→ **Activity**
Since pictures are not wanted, repeat only the text of the records, word for word.

→ **Data supplied**
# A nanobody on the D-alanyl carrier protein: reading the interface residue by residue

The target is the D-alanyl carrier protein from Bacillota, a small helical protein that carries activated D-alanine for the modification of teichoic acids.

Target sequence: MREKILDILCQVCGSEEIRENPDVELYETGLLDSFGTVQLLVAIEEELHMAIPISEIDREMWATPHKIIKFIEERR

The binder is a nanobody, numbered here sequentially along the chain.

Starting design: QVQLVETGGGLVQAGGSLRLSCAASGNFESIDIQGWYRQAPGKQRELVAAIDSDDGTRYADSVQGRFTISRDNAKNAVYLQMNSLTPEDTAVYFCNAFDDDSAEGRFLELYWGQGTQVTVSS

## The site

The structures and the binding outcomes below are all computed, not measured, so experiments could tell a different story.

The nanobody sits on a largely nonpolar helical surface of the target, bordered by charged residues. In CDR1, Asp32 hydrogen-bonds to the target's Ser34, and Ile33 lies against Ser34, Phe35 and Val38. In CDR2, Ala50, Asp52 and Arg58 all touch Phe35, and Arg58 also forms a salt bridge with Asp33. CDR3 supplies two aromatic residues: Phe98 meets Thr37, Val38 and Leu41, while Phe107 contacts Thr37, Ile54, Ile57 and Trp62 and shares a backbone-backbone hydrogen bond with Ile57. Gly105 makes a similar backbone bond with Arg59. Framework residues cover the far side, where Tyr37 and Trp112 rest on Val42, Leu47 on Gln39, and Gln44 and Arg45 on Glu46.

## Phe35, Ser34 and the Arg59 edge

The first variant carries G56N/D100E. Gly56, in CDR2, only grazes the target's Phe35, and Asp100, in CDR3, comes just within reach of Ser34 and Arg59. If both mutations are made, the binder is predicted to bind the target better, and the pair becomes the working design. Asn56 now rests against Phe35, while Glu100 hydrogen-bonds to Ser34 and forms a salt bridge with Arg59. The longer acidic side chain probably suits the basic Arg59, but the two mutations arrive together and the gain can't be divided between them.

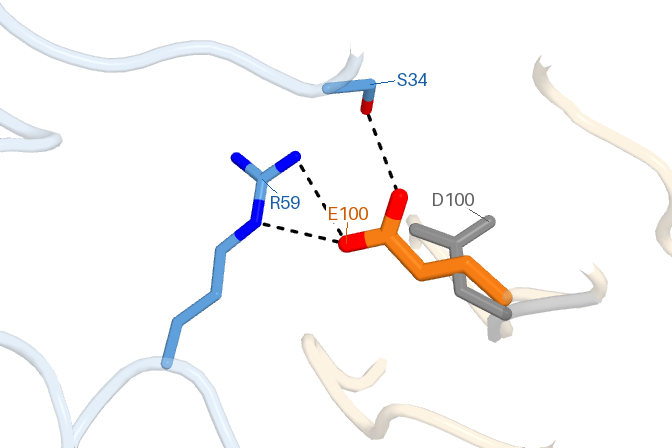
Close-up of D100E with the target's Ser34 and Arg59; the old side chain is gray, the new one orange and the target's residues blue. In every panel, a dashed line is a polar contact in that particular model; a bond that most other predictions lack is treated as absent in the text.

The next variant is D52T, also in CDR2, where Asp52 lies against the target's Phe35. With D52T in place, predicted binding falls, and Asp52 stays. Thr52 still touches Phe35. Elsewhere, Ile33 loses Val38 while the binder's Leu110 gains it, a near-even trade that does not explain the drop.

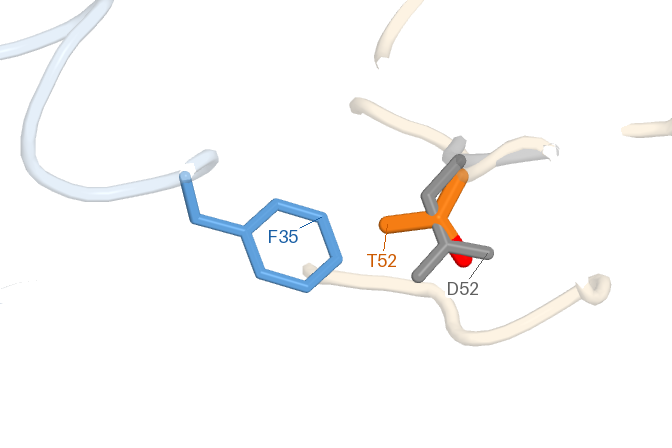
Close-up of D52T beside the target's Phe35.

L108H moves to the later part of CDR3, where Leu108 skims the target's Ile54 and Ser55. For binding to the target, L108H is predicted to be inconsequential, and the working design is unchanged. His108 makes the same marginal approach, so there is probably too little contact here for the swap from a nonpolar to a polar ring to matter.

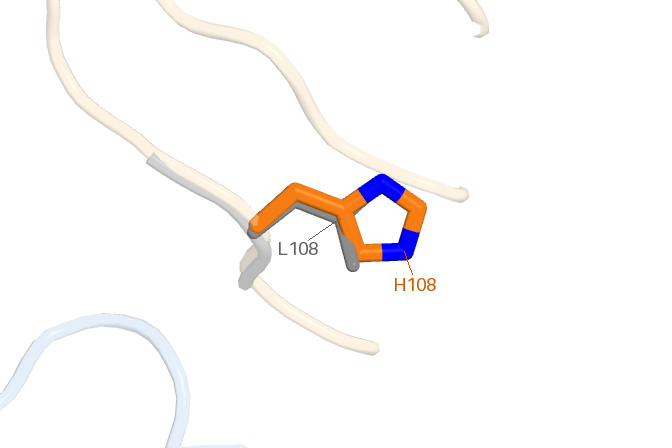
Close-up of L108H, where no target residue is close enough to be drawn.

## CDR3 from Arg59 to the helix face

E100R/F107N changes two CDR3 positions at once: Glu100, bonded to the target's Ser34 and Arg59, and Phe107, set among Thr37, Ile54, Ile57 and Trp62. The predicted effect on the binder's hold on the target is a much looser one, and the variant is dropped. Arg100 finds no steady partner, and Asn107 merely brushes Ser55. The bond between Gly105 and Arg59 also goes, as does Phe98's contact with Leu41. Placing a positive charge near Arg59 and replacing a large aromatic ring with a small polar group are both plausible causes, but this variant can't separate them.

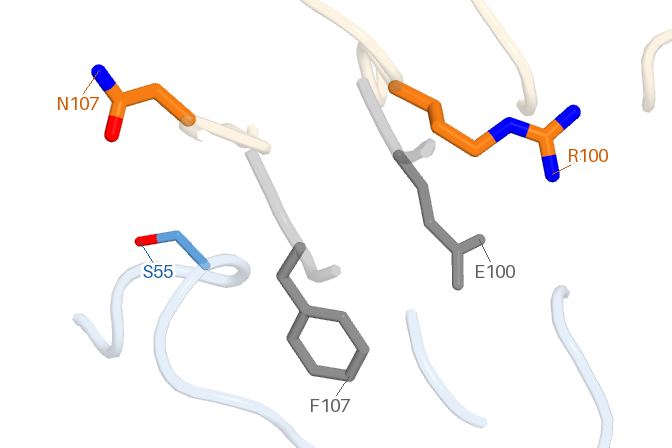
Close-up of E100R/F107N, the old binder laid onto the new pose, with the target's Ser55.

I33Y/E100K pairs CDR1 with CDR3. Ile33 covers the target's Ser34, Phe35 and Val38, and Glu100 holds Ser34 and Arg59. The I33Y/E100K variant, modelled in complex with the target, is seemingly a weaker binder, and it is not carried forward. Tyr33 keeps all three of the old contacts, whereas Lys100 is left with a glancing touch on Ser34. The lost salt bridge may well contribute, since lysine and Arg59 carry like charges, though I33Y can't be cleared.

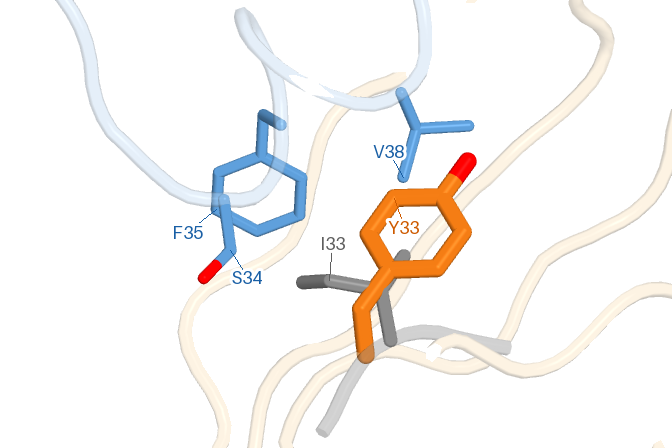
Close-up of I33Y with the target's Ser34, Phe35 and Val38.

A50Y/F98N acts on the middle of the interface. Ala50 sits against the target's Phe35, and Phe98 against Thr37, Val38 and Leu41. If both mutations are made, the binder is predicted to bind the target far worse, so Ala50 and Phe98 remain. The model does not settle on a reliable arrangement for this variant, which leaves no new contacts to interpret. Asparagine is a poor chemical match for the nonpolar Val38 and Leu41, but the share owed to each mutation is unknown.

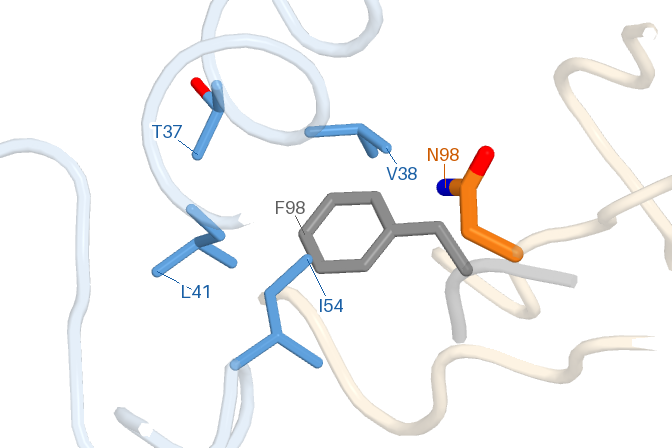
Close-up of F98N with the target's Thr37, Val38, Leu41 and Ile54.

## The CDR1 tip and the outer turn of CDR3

→ **Exercise response**
# A nanobody on the D-alanyl carrier protein: reading the interface residue by residue

The target is the D-alanyl carrier protein from Bacillota, a small helical protein that carries activated D-alanine for the modification of teichoic acids.

Target sequence: MREKILDILCQVCGSEEIRENPDVELYETGLLDSFGTVQLLVAIEEELHMAIPISEIDREMWATPHKIIKFIEERR

The binder is a nanobody, numbered here sequentially along the chain.

Starting design: QVQLVETGGGLVQAGGSLRLSCAASGNFESIDIQGWYRQAPGKQRELVAAIDSDDGTRYADSVQGRFTISRDNAKNAVYLQMNSLTPEDTAVYFCNAFDDDSAEGRFLELYWGQGTQVTVSS

## The site

The structures and the binding outcomes below are all computed, not measured, so experiments could tell a different story.

The nanobody sits on a largely nonpolar helical surface of the target, bordered by charged residues. In CDR1, Asp32 hydrogen-bonds to the target's Ser34, and Ile33 lies against Ser34, Phe35 and Val38. In CDR2, Ala50, Asp52 and Arg58 all touch Phe35, and Arg58 also forms a salt bridge with Asp33. CDR3 supplies two aromatic residues: Phe98 meets Thr37, Val38 and Leu41, while Phe107 contacts Thr37, Ile54, Ile57 and Trp62 and shares a backbone-backbone hydrogen bond with Ile57. Gly105 makes a similar backbone bond with Arg59. Framework residues cover the far side, where Tyr37 and Trp112 rest on Val42, Leu47 on Gln39, and Gln44 and Arg45 on Glu46.

## Phe35, Ser34 and the Arg59 edge

The first variant carries G56N/D100E. Gly56, in CDR2, only grazes the target's Phe35, and Asp100, in CDR3, comes just within reach of Ser34 and Arg59. If both mutations are made, the binder is predicted to bind the target better, and the pair becomes the working design. Asn56 now rests against Phe35, while Glu100 hydrogen-bonds to Ser34 and forms a salt bridge with Arg59. The longer acidic side chain probably suits the basic Arg59, but the two mutations arrive together and the gain can't be divided between them.

Close-up of D100E with the target's Ser34 and Arg59; the old side chain is gray, the new one orange and the target's residues blue. In every panel, a dashed line is a polar contact in that particular model; a bond that most other predictions lack is treated as absent in the text.

The next variant is D52T, also in CDR2, where Asp52 lies against the target's Phe35. With D52T in place, predicted binding falls, and Asp52 stays. Thr52 still touches Phe35. Elsewhere, Ile33 loses Val38 while the binder's Leu110 gains it, a near-even trade that does not explain the drop.

Close-up of D52T beside the target's Phe35.

L108H moves to the later part of CDR3, where Leu108 skims the target's Ile54 and Ser55. For binding to the target, L108H is predicted to be inconsequential, and the working design is unchanged. His108 makes the same marginal approach, so there is probably too little contact here for the swap from a nonpolar to a polar ring to matter.

Close-up of L108H, where no target residue is close enough to be drawn.

## CDR3 from Arg59 to the helix face

E100R/F107N changes two CDR3 positions at once: Glu100, bonded to the target's Ser34 and Arg59, and Phe107, set among Thr37, Ile54, Ile57 and Trp62. The predicted effect on the binder's hold on the target is a much looser one, and the variant is dropped. Arg100 finds no steady partner, and Asn107 merely brushes Ser55. The bond between Gly105 and Arg59 also goes, as does Phe98's contact with Leu41. Placing a positive charge near Arg59 and replacing a large aromatic ring with a small polar group are both plausible causes, but this variant can't separate them.

Close-up of E100R/F107N, the old binder laid onto the new pose, with the target's Ser55.

I33Y/E100K pairs CDR1 with CDR3. Ile33 covers the target's Ser34, Phe35 and Val38, and Glu100 holds Ser34 and Arg59. The I33Y/E100K variant, modelled in complex with the target, is seemingly a weaker binder, and it is not carried forward. Tyr33 keeps all three of the old contacts, whereas Lys100 is left with a glancing touch on Ser34. The lost salt bridge may well contribute, since lysine and Arg59 carry like charges, though I33Y can't be cleared.

Close-up of I33Y with the target's Ser34, Phe35 and Val38.

A50Y/F98N acts on the middle of the interface. Ala50 sits against the target's Phe35, and Phe98 against Thr37, Val38 and Leu41. If both mutations are made, the binder is predicted to bind the target far worse, so Ala50 and Phe98 remain. The model does not settle on a reliable arrangement for this variant, which leaves no new contacts to interpret. Asparagine is a poor chemical match for the nonpolar Val38 and Leu41, but the share owed to each mutation is unknown.

Close-up of F98N with the target's Thr37, Val38, Leu41 and Ile54.

## The CDR1 tip and the outer turn of CDR3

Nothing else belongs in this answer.